次日正午,謝家設宴,為陸回和謝汐樓洗塵,陸回不喜熱鬧,宴席便未請他人,隻謝家衆人小聚。
席間,謝家衆人全數出席,包括昨日未出現的苗姨娘。她是謝府中如影子般的存在,無子無女,并不受寵,坐在最角落的陰暗處,一眨不眨盯着坐在最上首的謝汐樓。
觥籌交錯,賓主盡歡,到夜半方散。昨日的龌龊仿佛就留在了昨日,今日猶如新生,每個人的臉上都挂着濃淡适宜的笑容。
謝夫人回到院中後,僵硬的笑容再無法維持,想起宴席上坐在上首揚眉吐氣的謝汐樓,陰沉着臉砸了一套白瓷茶具。
屋内婢女霎那間跪了一地,連呼吸都盡力放輕。
恰在此時,有婢女顫顫巍巍進屋禀告:“夫人,苗姨娘求見。”
“苗氏?她來做什麼?”謝夫人急促呼吸逐漸平緩,揉了揉發脹的額角,“算了,讓她進來吧。

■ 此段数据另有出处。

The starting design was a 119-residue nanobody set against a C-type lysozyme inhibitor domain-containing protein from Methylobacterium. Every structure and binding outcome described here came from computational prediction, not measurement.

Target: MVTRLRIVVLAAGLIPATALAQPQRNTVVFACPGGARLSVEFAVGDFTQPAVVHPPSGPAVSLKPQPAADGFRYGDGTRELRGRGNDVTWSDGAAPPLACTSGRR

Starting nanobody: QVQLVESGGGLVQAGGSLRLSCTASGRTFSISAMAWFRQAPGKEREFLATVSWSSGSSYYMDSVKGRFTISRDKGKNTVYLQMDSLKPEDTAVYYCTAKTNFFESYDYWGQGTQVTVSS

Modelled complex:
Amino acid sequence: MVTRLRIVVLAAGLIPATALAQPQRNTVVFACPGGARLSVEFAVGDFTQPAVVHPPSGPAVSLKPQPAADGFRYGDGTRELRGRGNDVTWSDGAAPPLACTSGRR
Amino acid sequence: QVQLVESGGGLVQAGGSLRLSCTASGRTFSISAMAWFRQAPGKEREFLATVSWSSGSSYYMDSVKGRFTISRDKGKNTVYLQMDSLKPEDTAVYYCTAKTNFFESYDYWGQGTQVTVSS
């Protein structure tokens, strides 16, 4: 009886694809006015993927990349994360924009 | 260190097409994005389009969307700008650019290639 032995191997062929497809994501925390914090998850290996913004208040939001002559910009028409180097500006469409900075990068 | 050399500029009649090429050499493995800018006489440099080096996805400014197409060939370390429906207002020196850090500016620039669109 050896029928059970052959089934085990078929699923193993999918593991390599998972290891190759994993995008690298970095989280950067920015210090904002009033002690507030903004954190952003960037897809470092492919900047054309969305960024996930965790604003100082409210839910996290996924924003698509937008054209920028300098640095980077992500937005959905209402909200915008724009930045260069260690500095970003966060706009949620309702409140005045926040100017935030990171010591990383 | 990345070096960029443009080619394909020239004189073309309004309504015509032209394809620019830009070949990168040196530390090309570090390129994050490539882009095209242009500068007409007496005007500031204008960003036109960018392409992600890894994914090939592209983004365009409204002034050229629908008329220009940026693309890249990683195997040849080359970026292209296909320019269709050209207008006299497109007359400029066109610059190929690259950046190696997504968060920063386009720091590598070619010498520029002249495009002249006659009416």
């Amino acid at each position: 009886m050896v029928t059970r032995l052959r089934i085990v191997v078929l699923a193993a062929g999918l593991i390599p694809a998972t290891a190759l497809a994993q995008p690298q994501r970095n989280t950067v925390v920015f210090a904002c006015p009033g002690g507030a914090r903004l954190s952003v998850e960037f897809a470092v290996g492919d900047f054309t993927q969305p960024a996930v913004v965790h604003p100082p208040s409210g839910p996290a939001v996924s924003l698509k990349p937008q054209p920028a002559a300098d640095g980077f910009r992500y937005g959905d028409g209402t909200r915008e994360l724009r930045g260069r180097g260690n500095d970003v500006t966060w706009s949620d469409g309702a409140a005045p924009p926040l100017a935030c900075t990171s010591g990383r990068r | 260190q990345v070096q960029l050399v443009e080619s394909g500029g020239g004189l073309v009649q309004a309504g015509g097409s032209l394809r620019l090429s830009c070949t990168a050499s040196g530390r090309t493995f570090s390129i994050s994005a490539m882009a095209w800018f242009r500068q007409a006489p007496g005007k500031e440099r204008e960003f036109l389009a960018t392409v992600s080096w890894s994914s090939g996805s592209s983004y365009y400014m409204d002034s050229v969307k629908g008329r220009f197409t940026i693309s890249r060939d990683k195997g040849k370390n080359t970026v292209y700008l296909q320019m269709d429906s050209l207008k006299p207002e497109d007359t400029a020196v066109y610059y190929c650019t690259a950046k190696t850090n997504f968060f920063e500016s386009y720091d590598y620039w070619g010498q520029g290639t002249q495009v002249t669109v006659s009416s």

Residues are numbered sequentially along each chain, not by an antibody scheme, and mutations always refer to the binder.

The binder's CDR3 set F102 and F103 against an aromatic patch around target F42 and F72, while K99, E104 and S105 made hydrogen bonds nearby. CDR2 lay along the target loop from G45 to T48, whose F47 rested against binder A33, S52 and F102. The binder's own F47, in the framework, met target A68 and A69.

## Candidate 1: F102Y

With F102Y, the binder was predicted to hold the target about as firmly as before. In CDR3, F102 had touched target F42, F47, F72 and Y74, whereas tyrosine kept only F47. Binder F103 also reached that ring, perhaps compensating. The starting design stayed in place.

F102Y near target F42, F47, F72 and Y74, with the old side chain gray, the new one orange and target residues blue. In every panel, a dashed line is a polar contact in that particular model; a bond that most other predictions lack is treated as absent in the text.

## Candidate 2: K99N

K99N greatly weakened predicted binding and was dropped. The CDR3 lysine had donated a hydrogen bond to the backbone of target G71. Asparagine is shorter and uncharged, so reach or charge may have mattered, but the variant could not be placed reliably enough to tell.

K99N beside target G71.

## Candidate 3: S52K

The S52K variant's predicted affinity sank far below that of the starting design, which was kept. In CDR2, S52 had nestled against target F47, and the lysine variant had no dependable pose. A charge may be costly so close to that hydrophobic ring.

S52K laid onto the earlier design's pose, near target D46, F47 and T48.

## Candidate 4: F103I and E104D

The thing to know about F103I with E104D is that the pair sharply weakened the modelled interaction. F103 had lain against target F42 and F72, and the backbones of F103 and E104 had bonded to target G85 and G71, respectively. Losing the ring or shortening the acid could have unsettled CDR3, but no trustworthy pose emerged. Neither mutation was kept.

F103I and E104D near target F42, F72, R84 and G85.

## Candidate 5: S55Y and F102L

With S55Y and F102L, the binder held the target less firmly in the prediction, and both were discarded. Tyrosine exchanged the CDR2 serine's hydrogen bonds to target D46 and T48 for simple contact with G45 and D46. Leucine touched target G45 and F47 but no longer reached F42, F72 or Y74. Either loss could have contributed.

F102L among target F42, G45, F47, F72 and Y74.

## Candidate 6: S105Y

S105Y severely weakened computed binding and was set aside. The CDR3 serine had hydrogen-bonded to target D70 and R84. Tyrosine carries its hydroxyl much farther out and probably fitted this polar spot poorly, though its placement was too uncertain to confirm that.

”
婢女退下片刻後,苗氏進屋,看着跪了一地的仆役,面露惶恐,她捏着袖角站在門口,怎麼都不敢再進一步。
謝夫人看着她這幅窩囊樣,想起了莊子裡瘋瘋傻傻的郭氏,更是來氣:“你來我這作甚?可是你好姐妹的女兒做了王妃,到我這耀武揚威的?”
地上的婢女将頭貼在地面,恨不能鑿個洞埋進去。
苗氏慌張解釋:“夫人,奴婢怎麼敢?奴婢既然作出了選擇,便不後悔。”她抓緊手中帕子,咬牙道,“當年舍棄郭氏效忠夫人,是奴婢這一生做的最正确的事,奴婢至死不悔。”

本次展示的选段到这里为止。